* Exercise instructions
Would you pull out every line of the material that contains the string "patch"?

* Given data
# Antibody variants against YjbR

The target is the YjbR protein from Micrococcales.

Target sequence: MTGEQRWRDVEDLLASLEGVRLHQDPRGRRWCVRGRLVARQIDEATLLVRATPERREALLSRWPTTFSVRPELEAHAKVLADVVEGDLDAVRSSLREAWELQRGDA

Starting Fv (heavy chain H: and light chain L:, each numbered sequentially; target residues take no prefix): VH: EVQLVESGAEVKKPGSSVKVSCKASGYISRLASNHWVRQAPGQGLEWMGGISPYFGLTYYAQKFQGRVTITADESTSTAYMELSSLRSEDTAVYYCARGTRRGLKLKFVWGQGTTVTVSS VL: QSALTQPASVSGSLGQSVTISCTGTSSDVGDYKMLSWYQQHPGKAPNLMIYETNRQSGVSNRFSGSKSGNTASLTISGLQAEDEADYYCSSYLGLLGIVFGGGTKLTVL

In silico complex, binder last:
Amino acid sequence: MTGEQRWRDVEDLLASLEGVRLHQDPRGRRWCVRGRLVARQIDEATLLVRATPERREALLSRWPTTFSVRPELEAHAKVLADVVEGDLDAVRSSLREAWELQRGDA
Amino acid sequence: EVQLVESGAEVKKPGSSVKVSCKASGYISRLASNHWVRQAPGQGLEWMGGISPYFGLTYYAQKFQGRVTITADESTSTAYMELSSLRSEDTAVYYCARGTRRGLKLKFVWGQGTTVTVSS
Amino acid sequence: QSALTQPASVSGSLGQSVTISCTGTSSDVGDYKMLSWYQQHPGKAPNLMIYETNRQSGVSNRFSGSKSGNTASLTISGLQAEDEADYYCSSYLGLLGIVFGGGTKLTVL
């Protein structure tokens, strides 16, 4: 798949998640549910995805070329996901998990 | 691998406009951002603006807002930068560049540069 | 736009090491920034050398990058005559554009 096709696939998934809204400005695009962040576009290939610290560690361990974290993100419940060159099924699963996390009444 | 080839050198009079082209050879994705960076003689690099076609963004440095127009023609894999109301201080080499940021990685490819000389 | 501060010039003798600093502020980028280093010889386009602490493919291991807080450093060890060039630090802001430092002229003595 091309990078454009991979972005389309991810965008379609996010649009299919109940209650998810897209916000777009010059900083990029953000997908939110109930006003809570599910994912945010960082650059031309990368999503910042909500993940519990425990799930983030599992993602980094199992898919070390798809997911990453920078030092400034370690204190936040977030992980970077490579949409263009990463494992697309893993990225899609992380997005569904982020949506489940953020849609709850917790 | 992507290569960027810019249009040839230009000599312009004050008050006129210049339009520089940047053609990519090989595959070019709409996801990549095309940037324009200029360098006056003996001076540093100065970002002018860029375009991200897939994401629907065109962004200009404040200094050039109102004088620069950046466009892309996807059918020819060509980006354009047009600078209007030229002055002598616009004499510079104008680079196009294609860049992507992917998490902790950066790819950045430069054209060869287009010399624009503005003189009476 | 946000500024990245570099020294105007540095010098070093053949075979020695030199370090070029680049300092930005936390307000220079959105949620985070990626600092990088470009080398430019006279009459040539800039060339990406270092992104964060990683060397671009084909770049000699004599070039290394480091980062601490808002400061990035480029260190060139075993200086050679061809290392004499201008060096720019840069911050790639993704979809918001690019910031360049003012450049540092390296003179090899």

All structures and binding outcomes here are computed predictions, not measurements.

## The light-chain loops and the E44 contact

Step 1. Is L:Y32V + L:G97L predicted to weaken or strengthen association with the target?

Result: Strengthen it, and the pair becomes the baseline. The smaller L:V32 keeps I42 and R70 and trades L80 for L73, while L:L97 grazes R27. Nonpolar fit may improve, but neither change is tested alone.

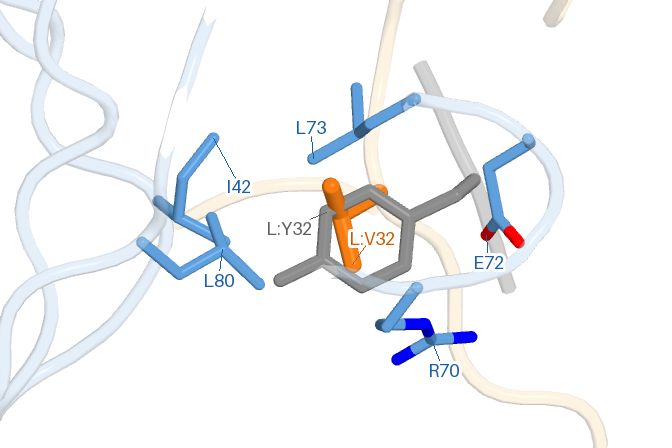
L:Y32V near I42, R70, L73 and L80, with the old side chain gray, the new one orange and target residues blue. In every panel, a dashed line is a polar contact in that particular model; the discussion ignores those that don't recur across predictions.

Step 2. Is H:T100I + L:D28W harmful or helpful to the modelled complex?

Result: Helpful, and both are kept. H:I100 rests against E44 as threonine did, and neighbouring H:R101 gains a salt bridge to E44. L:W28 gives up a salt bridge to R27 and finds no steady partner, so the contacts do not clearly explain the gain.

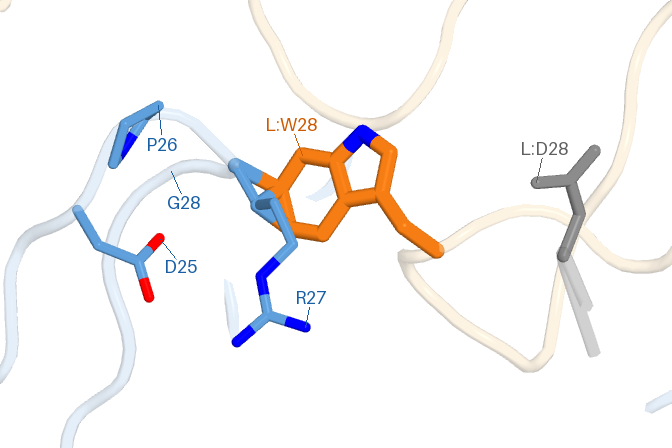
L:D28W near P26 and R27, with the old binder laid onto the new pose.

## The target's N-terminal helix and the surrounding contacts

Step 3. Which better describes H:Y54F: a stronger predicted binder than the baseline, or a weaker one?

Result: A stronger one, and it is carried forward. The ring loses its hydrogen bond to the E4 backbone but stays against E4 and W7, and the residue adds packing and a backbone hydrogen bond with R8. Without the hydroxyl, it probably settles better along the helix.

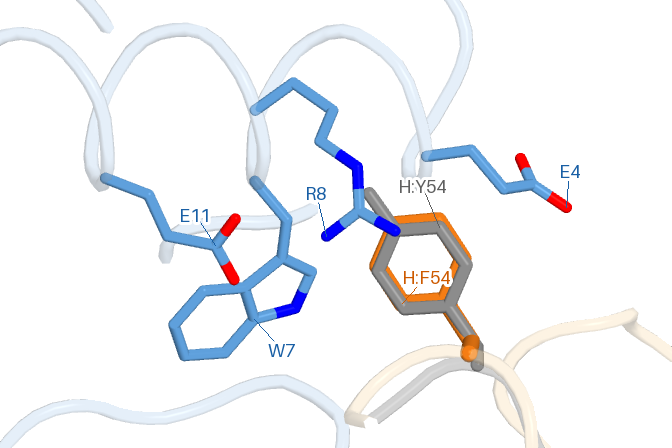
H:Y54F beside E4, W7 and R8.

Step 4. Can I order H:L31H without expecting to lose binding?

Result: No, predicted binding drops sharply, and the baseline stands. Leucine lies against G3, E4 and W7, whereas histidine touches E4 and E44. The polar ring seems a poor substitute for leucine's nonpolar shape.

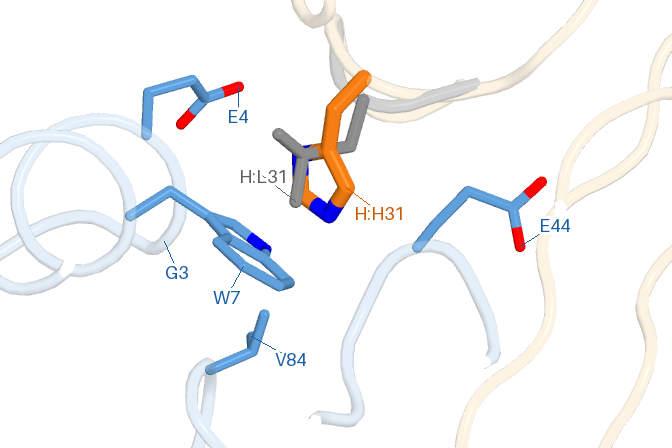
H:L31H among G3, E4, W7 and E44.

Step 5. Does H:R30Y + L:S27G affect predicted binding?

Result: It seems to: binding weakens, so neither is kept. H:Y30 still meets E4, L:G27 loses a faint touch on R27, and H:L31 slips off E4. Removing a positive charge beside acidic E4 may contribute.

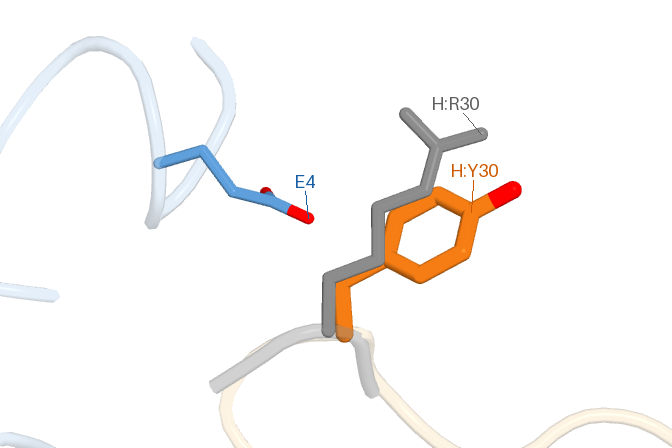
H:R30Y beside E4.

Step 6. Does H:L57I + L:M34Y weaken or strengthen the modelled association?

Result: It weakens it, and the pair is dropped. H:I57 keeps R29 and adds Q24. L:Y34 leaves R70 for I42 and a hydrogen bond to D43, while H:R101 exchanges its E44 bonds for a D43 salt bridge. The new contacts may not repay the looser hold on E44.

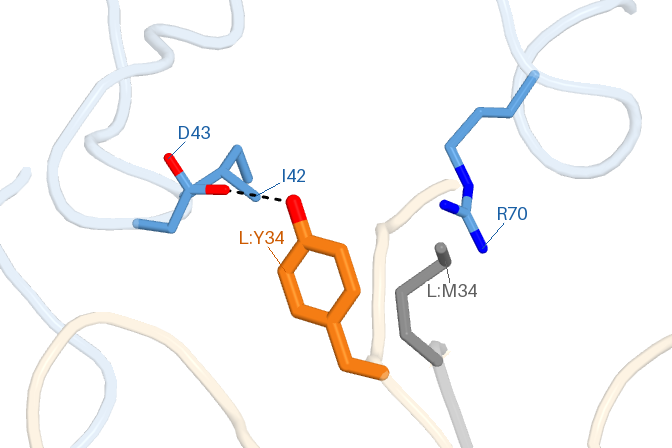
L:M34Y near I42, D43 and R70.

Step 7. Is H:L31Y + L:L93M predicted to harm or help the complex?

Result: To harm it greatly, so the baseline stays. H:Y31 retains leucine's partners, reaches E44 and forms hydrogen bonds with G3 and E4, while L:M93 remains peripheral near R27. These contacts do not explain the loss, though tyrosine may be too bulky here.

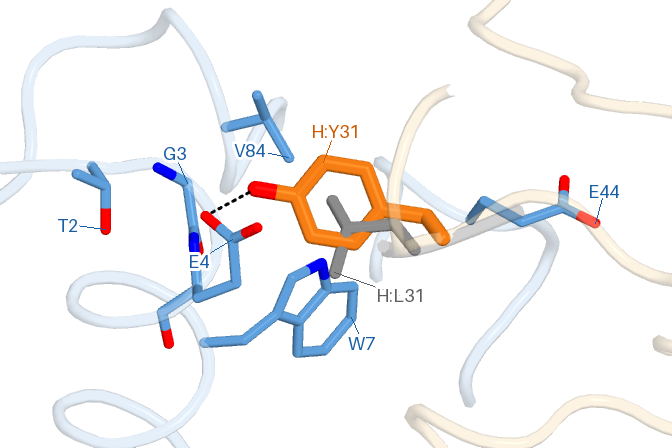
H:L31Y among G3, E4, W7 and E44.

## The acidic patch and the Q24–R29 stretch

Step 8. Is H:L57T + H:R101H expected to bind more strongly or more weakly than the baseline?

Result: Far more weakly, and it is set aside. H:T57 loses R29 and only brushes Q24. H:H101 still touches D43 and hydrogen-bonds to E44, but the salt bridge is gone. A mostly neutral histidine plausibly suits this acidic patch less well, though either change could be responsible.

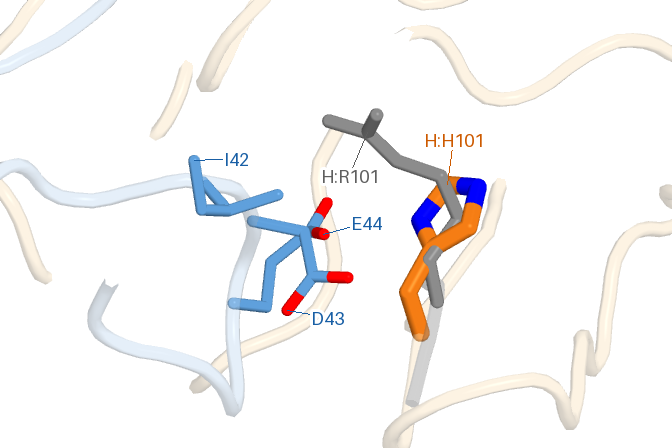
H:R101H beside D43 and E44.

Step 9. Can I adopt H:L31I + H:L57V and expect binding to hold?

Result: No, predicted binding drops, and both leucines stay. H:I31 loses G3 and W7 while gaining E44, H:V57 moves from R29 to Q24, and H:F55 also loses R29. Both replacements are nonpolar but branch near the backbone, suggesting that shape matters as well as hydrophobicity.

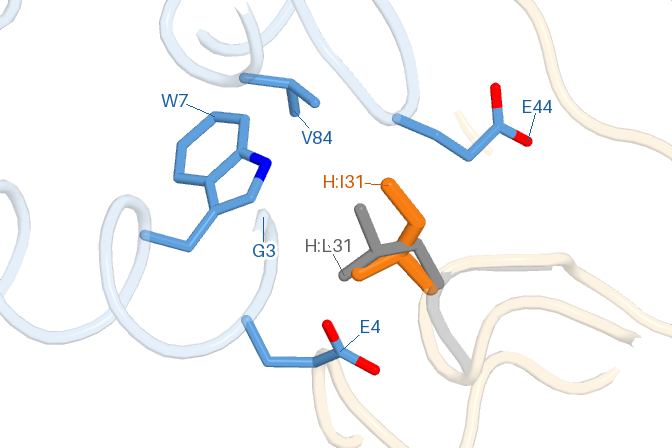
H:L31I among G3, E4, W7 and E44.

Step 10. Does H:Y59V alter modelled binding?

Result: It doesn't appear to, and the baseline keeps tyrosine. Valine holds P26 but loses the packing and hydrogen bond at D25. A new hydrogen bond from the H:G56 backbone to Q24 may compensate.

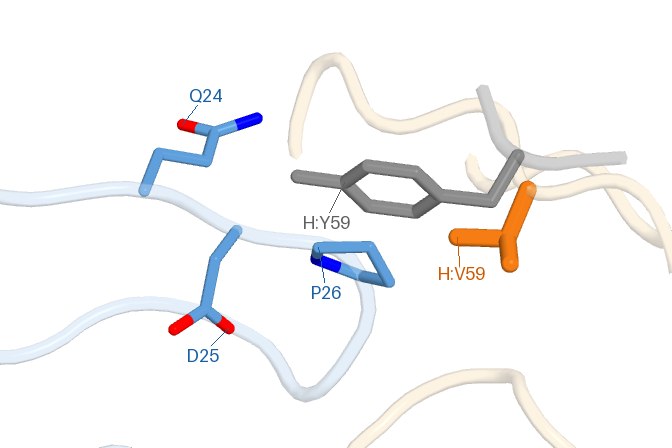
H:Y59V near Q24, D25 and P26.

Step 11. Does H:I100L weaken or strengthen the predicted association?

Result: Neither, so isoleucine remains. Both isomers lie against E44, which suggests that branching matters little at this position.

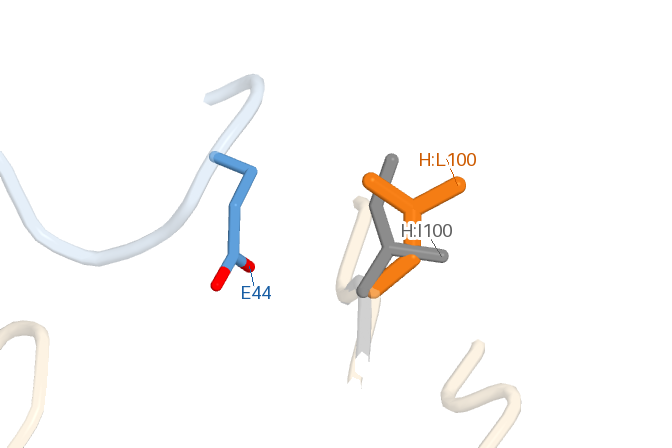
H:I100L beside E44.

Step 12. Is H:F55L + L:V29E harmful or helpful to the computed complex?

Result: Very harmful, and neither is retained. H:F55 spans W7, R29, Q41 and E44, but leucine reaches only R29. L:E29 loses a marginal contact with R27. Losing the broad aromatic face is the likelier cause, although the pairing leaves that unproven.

* Answer for the task
## The acidic patch and the Q24–R29 stretch
Result: Far more weakly, and it is set aside. H:T57 loses R29 and only brushes Q24. H:H101 still touches D43 and hydrogen-bonds to E44, but the salt bridge is gone. A mostly neutral histidine plausibly suits this acidic patch less well, though either change could be responsible.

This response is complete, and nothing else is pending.